[RECORDS PROVIDED Boundary: Start]
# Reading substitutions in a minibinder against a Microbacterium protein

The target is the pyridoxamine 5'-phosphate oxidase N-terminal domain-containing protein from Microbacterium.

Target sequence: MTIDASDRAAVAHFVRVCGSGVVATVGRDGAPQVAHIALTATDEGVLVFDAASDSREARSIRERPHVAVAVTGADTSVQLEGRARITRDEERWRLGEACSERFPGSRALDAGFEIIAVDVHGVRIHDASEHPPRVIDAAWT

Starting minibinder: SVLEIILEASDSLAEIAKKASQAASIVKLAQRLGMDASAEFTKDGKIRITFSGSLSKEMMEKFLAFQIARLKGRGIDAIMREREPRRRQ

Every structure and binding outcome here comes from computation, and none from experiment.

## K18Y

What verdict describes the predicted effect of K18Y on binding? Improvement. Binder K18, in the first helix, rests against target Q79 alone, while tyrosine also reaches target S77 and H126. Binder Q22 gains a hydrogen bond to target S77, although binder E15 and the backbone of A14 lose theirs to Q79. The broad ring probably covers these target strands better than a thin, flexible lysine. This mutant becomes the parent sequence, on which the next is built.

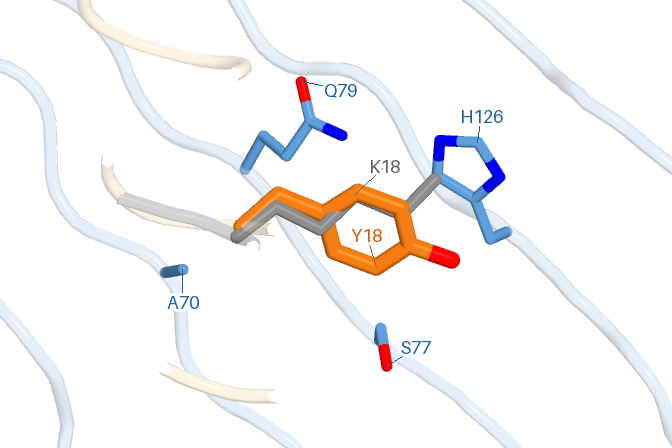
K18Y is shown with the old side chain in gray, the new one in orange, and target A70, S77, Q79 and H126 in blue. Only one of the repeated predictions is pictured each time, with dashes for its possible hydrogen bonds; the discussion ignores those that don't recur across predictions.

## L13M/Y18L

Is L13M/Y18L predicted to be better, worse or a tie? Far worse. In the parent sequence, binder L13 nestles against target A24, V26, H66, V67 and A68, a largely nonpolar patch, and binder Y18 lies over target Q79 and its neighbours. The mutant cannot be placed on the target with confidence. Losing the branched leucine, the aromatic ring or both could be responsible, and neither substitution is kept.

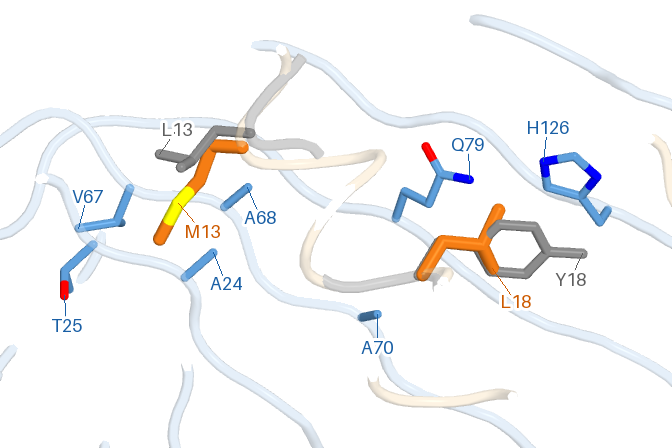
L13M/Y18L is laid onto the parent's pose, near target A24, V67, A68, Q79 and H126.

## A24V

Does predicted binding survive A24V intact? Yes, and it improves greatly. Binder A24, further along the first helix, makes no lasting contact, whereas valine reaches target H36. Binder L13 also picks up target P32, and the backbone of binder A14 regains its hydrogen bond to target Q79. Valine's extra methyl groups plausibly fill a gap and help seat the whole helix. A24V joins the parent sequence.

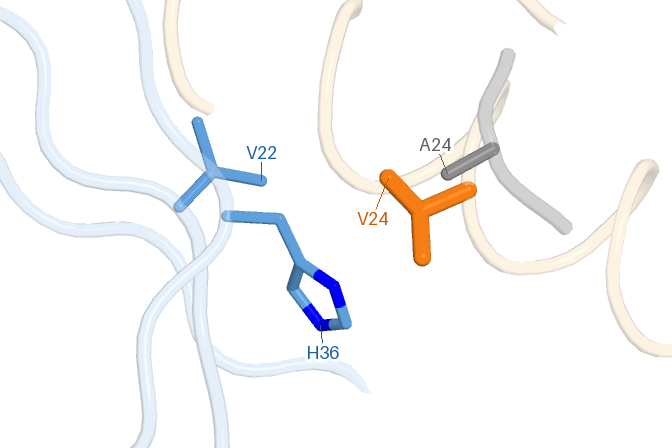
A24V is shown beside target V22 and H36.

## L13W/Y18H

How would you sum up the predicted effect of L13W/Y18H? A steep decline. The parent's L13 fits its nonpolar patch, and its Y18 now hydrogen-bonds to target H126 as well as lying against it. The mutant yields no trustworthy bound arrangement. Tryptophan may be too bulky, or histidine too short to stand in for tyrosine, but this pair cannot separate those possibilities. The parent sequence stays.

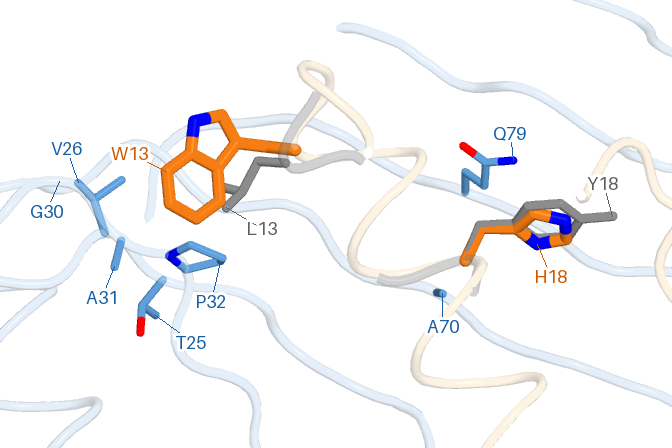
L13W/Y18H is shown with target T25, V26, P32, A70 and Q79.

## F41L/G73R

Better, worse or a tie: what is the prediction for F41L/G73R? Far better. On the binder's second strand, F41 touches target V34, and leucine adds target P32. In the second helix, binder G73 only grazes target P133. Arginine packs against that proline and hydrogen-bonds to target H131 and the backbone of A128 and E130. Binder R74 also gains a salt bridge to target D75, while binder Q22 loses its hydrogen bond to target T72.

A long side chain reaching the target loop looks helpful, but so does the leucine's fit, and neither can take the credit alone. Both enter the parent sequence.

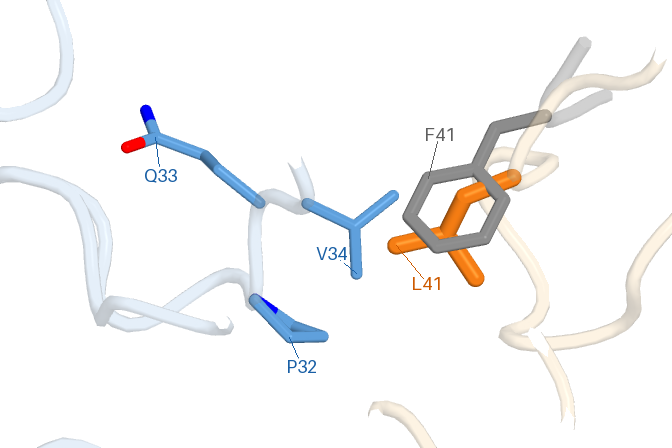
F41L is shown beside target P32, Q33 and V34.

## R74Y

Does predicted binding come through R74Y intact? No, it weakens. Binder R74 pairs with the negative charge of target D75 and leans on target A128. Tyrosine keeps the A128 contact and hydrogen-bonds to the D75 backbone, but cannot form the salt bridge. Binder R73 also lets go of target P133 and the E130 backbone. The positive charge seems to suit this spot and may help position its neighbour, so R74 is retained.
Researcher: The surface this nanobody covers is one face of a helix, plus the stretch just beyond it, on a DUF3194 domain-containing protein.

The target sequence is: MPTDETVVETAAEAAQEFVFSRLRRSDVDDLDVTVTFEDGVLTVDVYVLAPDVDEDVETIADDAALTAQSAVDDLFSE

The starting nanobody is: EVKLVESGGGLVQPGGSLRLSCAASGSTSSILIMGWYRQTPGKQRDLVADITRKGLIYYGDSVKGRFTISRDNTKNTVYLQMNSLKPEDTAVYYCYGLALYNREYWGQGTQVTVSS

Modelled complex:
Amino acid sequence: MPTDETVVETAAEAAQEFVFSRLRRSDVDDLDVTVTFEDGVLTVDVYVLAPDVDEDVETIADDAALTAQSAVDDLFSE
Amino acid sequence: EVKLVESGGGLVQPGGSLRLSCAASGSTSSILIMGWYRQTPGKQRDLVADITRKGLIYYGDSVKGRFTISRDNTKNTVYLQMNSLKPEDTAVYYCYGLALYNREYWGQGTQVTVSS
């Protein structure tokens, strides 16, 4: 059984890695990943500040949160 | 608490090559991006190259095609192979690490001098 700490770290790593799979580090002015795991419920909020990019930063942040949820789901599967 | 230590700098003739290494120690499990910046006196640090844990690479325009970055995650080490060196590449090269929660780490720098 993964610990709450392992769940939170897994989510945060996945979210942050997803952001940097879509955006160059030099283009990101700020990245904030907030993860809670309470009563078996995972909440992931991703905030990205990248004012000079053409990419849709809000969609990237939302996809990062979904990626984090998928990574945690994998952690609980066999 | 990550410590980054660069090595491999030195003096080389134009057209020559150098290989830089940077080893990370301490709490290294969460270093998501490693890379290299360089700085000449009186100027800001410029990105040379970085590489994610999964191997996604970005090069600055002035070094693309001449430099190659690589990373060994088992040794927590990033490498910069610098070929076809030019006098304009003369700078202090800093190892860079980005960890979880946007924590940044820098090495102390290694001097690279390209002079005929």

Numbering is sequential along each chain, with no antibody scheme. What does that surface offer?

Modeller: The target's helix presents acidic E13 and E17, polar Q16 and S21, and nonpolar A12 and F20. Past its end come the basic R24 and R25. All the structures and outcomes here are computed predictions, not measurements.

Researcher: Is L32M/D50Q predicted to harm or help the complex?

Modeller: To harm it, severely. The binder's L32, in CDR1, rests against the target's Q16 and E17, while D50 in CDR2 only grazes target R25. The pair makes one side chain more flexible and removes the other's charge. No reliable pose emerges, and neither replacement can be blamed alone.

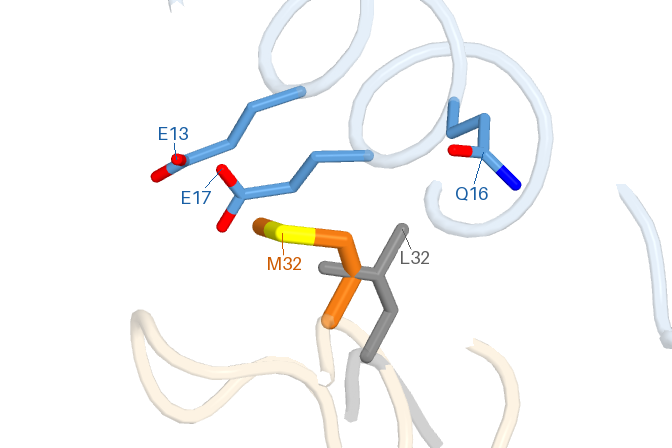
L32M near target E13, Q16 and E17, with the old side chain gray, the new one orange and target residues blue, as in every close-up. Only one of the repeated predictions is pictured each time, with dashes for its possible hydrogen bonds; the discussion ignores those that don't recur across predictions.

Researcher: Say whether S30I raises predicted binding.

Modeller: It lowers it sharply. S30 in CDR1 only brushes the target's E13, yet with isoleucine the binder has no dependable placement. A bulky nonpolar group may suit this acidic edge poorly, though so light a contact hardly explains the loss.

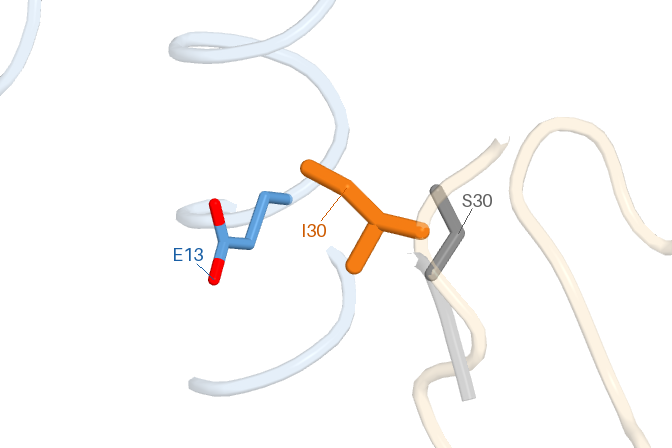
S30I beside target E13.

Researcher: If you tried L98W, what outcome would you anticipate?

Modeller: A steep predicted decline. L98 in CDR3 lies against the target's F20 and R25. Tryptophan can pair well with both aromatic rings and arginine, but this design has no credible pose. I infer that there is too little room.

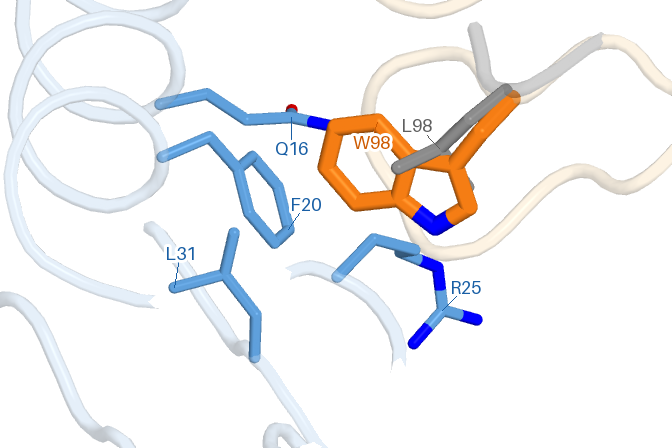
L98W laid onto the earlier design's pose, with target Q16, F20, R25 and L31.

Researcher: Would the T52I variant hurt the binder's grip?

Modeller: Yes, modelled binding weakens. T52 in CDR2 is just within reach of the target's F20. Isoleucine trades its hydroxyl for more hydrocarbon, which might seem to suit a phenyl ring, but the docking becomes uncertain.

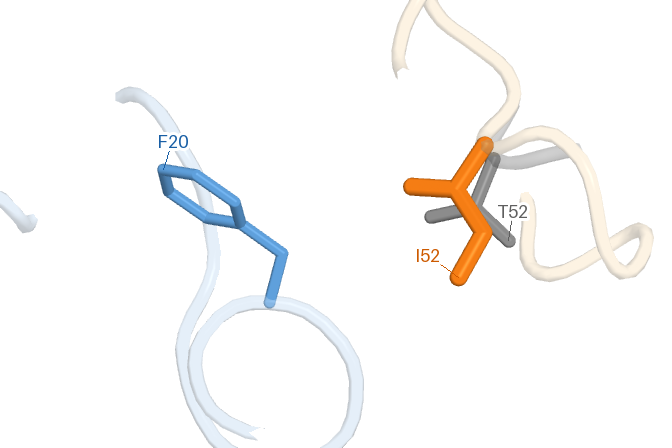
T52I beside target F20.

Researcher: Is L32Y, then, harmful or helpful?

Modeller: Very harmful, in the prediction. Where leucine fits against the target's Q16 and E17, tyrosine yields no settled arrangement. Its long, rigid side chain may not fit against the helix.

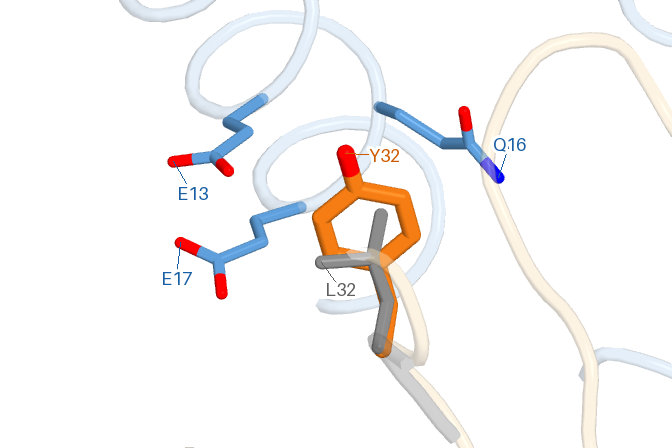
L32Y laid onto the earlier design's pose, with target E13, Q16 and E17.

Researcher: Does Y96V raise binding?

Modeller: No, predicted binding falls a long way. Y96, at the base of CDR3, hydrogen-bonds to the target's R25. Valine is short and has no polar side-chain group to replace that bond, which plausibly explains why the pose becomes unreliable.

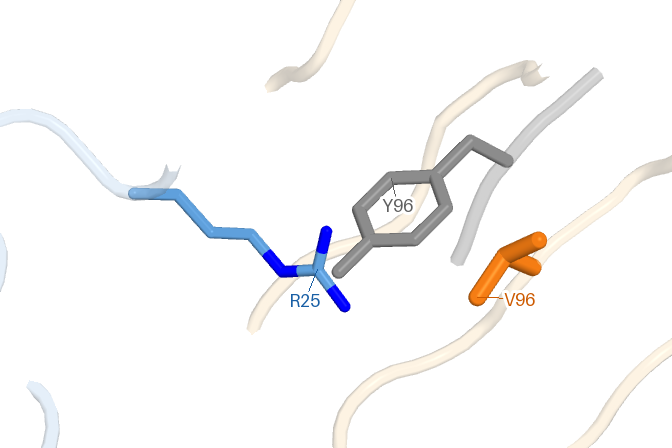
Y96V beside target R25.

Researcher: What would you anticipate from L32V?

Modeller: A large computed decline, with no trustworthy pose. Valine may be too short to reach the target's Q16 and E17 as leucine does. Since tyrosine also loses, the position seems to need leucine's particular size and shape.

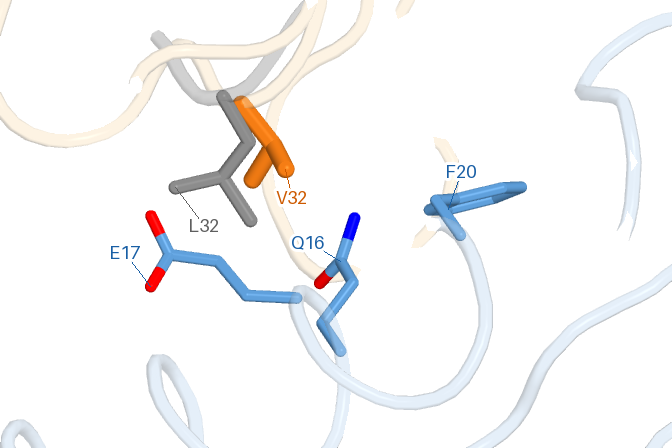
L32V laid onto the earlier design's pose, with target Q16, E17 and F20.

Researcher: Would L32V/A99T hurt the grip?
[RECORDS PROVIDED Boundary: End]
▸ **REQUIREMENT**
Could you work out how many lines above contain the string "helpful"? Only the number should be given.

▸ **ANSWER TO THE PROBLEM**
2